Maimah Karmo's story of beating Cancer is spreading throughout the web. Most recently, TODAY featured her story on survival, read it here:
My
mom is a nurse and she taught me at 13 the importance of knowing my
body. She sat me down and said, "You're getting breasts. Let me show you
how to check them so if something happens when you're older, you know
what to look for. If you find out early, you'll be fine."
She
kept reinforcing that to the point where it became a habit for me. I
would do my breast self-examination every month in the shower. I did
that religiously for 18 years and then at 31 years old, I felt a lump in
my breast. I knew right away that it did not belong there.
There's
no history of cancer in my family, so I didn't think it could be
cancer. I got a mammogram and it came back clean. They said, you have a
cyst, it's not cancer. I insisted on a biopsy, but I was told to come
back in six months to a year. So I waited.

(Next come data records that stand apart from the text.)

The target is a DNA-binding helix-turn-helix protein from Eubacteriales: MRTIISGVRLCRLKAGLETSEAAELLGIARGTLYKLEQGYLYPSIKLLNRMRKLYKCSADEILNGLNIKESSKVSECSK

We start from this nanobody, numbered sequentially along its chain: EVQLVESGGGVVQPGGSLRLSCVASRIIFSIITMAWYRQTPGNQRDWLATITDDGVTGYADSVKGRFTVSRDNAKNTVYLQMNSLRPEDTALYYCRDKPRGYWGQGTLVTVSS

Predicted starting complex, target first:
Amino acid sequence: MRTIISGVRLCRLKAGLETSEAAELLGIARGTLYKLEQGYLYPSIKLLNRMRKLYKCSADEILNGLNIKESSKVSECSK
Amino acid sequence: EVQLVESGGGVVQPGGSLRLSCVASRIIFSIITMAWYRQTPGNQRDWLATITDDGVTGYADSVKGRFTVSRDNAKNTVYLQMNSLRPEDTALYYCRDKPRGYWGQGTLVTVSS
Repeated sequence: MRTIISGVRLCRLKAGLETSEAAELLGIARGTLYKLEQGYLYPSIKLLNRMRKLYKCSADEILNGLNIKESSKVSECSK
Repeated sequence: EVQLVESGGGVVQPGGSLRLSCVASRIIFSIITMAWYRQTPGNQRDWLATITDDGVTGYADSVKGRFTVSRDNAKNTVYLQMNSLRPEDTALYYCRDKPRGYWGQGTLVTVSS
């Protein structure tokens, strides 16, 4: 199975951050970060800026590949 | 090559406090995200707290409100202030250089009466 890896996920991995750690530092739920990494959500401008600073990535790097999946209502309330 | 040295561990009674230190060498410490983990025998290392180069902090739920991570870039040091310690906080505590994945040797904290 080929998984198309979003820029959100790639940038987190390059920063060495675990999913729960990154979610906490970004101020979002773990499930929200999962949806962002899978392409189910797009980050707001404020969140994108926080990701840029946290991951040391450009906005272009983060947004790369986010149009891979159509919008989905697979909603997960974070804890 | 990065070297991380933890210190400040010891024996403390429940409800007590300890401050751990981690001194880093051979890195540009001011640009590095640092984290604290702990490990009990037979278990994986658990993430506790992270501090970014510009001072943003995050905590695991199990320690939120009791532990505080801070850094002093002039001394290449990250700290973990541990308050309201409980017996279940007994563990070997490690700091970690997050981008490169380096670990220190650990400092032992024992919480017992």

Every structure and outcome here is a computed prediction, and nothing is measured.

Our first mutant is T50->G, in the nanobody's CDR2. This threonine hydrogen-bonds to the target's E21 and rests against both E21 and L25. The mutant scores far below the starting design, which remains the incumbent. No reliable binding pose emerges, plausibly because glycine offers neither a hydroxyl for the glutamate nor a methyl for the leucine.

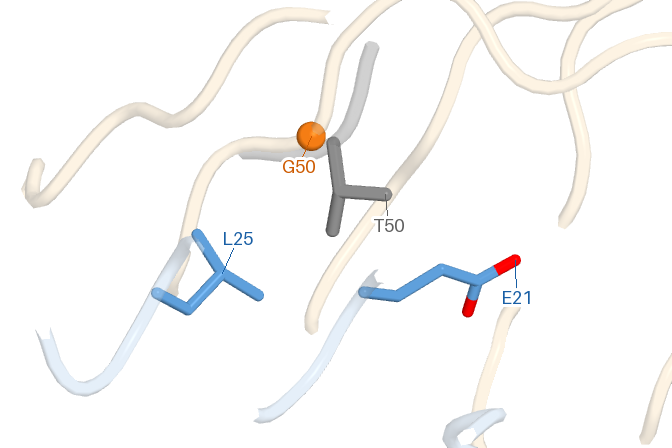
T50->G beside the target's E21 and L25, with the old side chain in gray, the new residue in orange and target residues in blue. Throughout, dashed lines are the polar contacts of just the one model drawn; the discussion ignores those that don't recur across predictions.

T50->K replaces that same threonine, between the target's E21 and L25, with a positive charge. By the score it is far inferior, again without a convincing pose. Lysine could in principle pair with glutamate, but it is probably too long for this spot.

I finally had a biopsy. The next day was Feb. 28, 2006, and the doctor called me at 4:45 p.m.
to tell me that I had breast cancer. It was aggressive and it was
triple negative breast cancer. It was so surreal. I just thought: This
is it, I'm done.
My
daughter was 3 and I just was in sheer panic. My whole life revolves
around her, I'm a single mom. My first thought was: How can I leave her
without a mom?
In
my office, there are pictures of Noelle everywhere. She's my world. I
kept looking at the pictures and thinking: She'll never get to know me
as a woman; I'm never going to have those moments with her that teach
her how to live, how to love. She won't know how much I love her.
The most gripping fear I had wasn't about my life, it was about "I can't leave her."
I
was in shock so I had to figure out what to say to her. Everyone said,
you can't tell her about this, she's too young to understand. But to me,
that's not respecting my child as a human being.